DIRECTIONS FOR THIS TASK >> Transcribe the data exactly, pictures excluded.

RECORDS >>

--- START ---

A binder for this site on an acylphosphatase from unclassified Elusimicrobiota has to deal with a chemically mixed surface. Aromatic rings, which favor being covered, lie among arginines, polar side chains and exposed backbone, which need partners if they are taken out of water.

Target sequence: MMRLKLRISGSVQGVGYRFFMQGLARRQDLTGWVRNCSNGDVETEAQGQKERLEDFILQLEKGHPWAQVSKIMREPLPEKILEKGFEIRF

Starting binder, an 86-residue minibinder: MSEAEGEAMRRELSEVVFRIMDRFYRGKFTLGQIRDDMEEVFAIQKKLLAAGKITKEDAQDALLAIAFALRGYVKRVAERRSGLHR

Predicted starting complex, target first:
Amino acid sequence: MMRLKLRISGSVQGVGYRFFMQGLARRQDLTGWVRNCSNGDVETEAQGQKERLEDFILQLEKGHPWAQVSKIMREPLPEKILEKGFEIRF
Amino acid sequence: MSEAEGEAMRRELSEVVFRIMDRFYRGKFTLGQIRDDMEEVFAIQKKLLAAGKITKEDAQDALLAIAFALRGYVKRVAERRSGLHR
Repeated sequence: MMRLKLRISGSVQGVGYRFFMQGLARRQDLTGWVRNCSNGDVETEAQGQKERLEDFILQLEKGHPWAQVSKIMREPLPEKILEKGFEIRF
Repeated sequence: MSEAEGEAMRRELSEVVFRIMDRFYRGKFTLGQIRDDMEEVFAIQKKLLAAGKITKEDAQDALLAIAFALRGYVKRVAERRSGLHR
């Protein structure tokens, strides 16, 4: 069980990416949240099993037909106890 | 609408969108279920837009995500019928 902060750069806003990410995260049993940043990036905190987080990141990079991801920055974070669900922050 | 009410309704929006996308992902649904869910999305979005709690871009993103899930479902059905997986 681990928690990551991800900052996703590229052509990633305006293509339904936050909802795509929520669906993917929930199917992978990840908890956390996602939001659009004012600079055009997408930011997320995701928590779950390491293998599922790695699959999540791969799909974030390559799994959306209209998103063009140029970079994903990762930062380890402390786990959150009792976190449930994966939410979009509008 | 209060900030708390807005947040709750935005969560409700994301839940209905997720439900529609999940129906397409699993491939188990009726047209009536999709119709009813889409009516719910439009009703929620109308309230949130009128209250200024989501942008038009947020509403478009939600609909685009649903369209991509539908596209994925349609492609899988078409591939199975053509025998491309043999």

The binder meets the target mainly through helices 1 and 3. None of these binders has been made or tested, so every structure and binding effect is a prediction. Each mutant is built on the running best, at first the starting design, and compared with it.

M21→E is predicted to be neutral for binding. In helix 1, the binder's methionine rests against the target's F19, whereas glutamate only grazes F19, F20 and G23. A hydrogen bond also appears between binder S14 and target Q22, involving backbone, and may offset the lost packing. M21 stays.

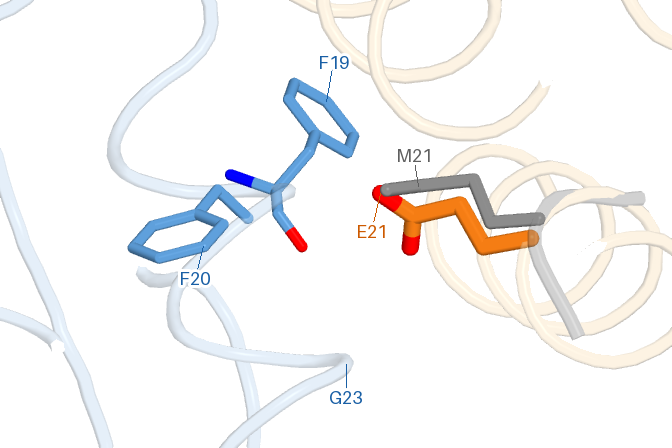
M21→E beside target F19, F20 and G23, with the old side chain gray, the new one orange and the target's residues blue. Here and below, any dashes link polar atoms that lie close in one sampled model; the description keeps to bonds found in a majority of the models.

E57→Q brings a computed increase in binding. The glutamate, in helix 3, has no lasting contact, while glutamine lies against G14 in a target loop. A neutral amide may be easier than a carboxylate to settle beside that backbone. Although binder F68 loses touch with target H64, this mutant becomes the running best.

--- END ---

REPLY TO THE TASK >>
A binder for this site on an acylphosphatase from unclassified Elusimicrobiota has to deal with a chemically mixed surface. Aromatic rings, which favor being covered, lie among arginines, polar side chains and exposed backbone, which need partners if they are taken out of water.

Target sequence: MMRLKLRISGSVQGVGYRFFMQGLARRQDLTGWVRNCSNGDVETEAQGQKERLEDFILQLEKGHPWAQVSKIMREPLPEKILEKGFEIRF

Starting binder, an 86-residue minibinder: MSEAEGEAMRRELSEVVFRIMDRFYRGKFTLGQIRDDMEEVFAIQKKLLAAGKITKEDAQDALLAIAFALRGYVKRVAERRSGLHR

Predicted starting complex, target first:
Amino acid sequence: MMRLKLRISGSVQGVGYRFFMQGLARRQDLTGWVRNCSNGDVETEAQGQKERLEDFILQLEKGHPWAQVSKIMREPLPEKILEKGFEIRF
Amino acid sequence: MSEAEGEAMRRELSEVVFRIMDRFYRGKFTLGQIRDDMEEVFAIQKKLLAAGKITKEDAQDALLAIAFALRGYVKRVAERRSGLHR
Repeated sequence: MMRLKLRISGSVQGVGYRFFMQGLARRQDLTGWVRNCSNGDVETEAQGQKERLEDFILQLEKGHPWAQVSKIMREPLPEKILEKGFEIRF
Repeated sequence: MSEAEGEAMRRELSEVVFRIMDRFYRGKFTLGQIRDDMEEVFAIQKKLLAAGKITKEDAQDALLAIAFALRGYVKRVAERRSGLHR
């Protein structure tokens, strides 16, 4: 069980990416949240099993037909106890 | 609408969108279920837009995500019928 902060750069806003990410995260049993940043990036905190987080990141990079991801920055974070669900922050 | 009410309704929006996308992902649904869910999305979005709690871009993103899930479902059905997986 681990928690990551991800900052996703590229052509990633305006293509339904936050909802795509929520669906993917929930199917992978990840908890956390996602939001659009004012600079055009997408930011997320995701928590779950390491293998599922790695699959999540791969799909974030390559799994959306209209998103063009140029970079994903990762930062380890402390786990959150009792976190449930994966939410979009509008 | 209060900030708390807005947040709750935005969560409700994301839940209905997720439900529609999940129906397409699993491939188990009726047209009536999709119709009813889409009516719910439009009703929620109308309230949130009128209250200024989501942008038009947020509403478009939600609909685009649903369209991509539908596209994925349609492609899988078409591939199975053509025998491309043999």

The binder meets the target mainly through helices 1 and 3. None of these binders has been made or tested, so every structure and binding effect is a prediction. Each mutant is built on the running best, at first the starting design, and compared with it.

M21→E is predicted to be neutral for binding. In helix 1, the binder's methionine rests against the target's F19, whereas glutamate only grazes F19, F20 and G23. A hydrogen bond also appears between binder S14 and target Q22, involving backbone, and may offset the lost packing. M21 stays.

M21→E beside target F19, F20 and G23, with the old side chain gray, the new one orange and the target's residues blue. Here and below, any dashes link polar atoms that lie close in one sampled model; the description keeps to bonds found in a majority of the models.

E57→Q brings a computed increase in binding. The glutamate, in helix 3, has no lasting contact, while glutamine lies against G14 in a target loop. A neutral amide may be easier than a carboxylate to settle beside that backbone. Although binder F68 loses touch with target H64, this mutant becomes the running best.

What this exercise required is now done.